到了慈宁宫,刚好太后宣召了妃嫔来说说话。敏宁见令嫔一身银红色旗装满头珠翠的样子,微微皱了皱眉,却并没说什么,只是带着小包子给太后、皇后还有诸位主位娘娘请安后便坐了下来。愉贵妃倒是不在,也不知道是有什么事耽搁没来。

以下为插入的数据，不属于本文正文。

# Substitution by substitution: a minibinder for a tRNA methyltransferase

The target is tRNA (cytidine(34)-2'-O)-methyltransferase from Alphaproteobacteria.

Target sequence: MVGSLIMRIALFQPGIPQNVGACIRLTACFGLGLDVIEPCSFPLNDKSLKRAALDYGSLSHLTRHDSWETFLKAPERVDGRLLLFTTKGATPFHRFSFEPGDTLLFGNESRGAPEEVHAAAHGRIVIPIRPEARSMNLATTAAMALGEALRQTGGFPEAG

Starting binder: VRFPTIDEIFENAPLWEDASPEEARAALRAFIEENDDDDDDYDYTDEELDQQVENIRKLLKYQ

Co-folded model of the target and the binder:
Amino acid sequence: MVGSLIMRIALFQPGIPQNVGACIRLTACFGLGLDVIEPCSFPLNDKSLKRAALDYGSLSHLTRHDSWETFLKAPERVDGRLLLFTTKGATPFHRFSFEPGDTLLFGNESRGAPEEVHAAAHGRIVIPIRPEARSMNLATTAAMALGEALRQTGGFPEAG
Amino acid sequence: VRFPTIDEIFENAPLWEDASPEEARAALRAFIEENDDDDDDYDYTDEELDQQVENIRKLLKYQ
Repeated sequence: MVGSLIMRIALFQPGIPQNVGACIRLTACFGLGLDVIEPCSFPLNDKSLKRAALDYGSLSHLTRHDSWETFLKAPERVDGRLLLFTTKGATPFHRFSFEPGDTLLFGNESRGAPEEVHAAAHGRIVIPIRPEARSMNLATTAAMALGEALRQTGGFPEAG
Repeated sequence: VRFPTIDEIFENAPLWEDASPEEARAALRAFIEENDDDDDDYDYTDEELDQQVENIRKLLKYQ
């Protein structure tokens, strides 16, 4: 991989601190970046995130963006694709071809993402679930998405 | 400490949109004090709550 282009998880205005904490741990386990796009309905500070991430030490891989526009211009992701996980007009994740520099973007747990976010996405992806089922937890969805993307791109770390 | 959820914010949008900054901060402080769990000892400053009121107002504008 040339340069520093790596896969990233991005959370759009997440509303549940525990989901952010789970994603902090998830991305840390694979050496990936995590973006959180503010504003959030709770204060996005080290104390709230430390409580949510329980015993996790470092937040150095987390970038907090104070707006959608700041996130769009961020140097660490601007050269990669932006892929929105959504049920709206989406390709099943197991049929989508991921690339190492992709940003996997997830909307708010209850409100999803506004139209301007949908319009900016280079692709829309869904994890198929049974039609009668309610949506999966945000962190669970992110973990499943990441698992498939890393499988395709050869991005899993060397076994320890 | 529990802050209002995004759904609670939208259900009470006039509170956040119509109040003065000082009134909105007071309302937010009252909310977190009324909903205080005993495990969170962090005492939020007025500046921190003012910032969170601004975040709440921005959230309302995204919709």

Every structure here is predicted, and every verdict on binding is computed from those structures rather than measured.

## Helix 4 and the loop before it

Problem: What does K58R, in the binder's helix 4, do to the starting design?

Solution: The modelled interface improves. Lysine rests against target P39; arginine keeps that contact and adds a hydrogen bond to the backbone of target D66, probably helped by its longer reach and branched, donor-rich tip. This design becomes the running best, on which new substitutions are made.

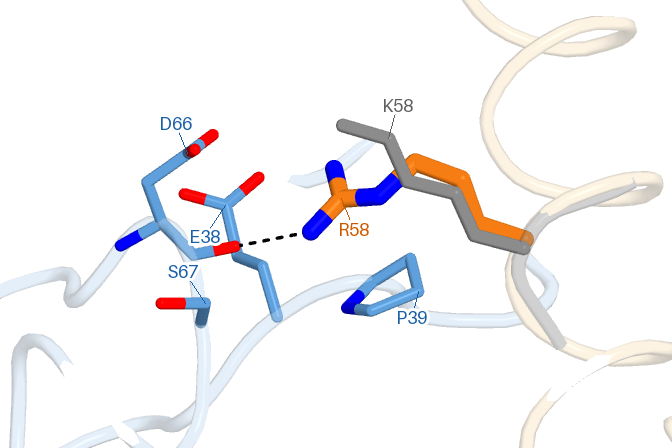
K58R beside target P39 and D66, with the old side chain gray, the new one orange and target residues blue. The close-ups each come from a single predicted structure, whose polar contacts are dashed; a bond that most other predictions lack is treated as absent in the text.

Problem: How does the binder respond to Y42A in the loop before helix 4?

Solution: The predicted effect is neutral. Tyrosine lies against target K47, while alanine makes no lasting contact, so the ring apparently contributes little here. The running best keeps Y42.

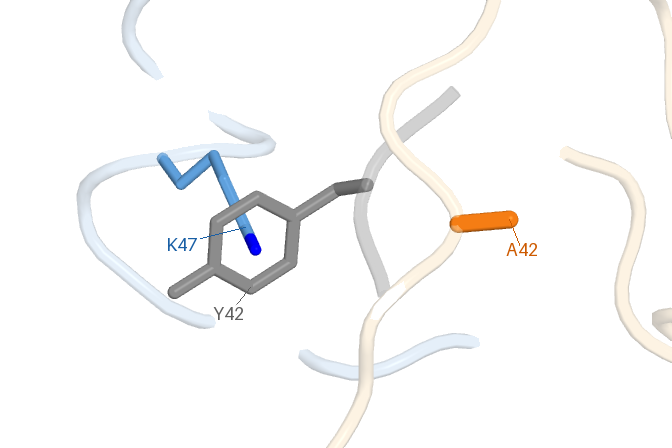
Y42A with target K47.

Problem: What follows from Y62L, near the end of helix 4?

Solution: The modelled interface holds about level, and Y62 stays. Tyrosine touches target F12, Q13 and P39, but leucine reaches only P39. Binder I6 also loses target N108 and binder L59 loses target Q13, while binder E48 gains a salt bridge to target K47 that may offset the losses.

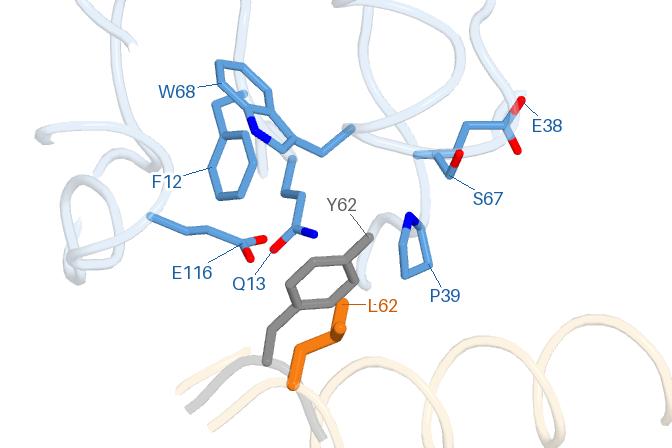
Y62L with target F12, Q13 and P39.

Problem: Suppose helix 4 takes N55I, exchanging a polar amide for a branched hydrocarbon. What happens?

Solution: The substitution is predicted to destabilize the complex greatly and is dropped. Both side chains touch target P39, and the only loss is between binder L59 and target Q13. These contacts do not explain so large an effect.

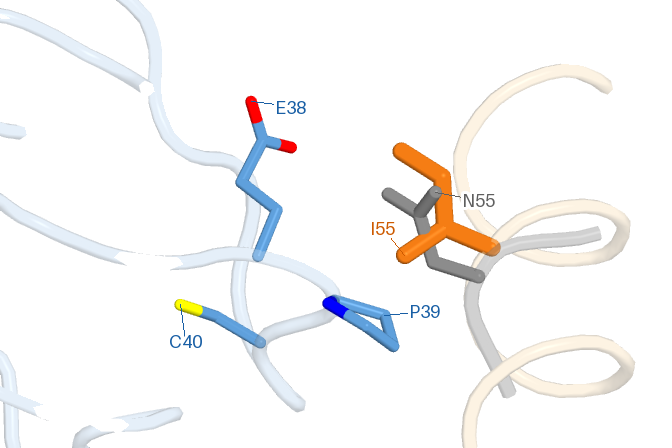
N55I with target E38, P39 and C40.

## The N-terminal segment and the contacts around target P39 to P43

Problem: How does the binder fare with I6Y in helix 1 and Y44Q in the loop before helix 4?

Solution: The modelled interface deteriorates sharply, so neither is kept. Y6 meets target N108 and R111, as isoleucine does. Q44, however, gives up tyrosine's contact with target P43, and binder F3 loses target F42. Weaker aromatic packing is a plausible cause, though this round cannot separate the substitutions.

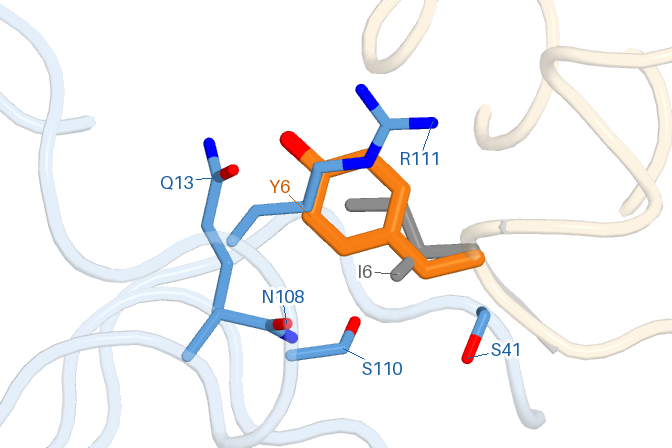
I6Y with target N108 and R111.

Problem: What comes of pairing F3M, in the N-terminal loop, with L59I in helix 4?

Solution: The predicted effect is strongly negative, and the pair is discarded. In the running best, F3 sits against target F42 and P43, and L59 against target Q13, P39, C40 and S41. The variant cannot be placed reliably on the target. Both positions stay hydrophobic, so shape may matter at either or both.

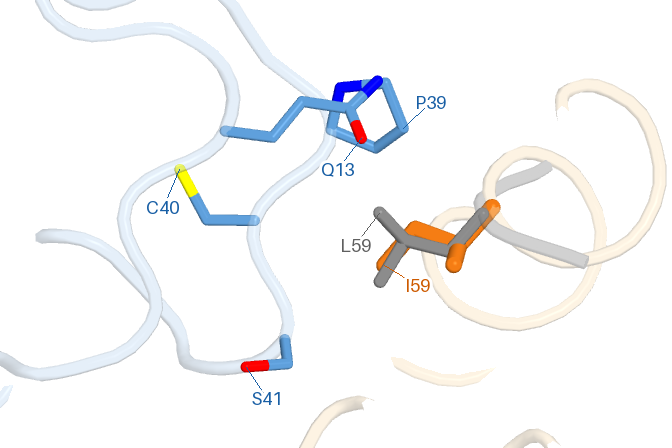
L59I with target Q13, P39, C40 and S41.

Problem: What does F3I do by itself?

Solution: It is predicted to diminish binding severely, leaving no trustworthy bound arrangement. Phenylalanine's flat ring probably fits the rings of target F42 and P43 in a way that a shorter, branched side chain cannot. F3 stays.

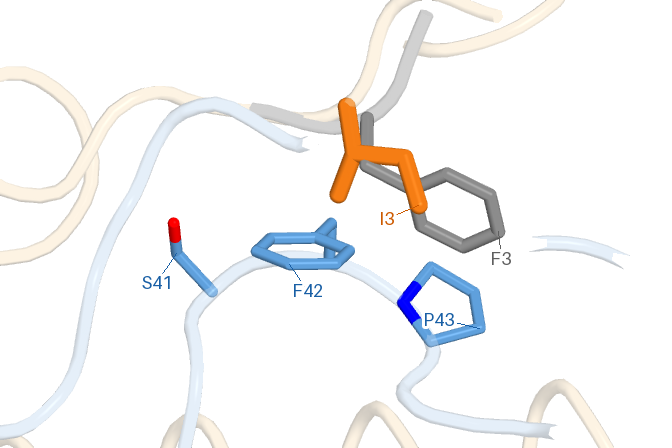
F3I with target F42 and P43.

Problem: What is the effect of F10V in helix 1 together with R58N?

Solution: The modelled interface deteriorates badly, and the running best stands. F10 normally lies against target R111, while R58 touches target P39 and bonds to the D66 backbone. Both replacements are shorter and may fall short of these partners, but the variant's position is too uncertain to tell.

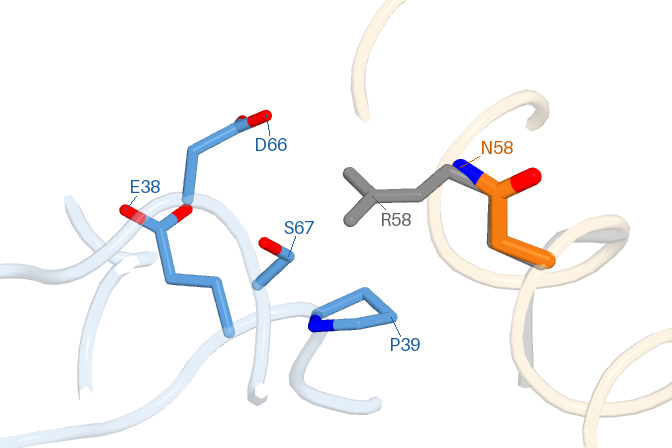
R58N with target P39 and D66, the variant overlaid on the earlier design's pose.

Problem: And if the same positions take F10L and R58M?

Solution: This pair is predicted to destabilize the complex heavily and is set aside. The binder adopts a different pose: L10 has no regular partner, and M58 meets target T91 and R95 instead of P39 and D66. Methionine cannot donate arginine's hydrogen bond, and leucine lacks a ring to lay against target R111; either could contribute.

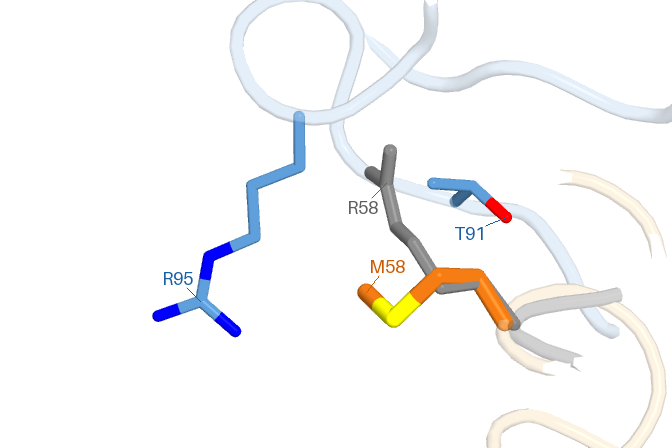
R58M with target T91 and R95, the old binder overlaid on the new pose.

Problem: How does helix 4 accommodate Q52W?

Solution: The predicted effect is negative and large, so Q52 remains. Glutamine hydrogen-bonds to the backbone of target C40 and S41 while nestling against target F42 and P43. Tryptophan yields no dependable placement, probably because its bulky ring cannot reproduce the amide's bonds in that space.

“已经查出来了,那个萨嘛喇家果真是不同一般,跟魏家却是实打实的亲戚关系。当年萨嘛喇家出了个在孝贤皇后身边当嬷嬷的老太太,便花了些手段将令嫔也送进长春宫去,为的是什么,如今就能瞧见了。”瓜尔佳氏道,“令嫔进宫前可是专门学习了慧贤皇贵妃的做派,所以才会一朝得宠荣宠万千。如今令嫔又故技重施,先是安排魏家的女儿进阿哥所,魏含月死后便是安排了外甥女水樱,你一定要小心着。”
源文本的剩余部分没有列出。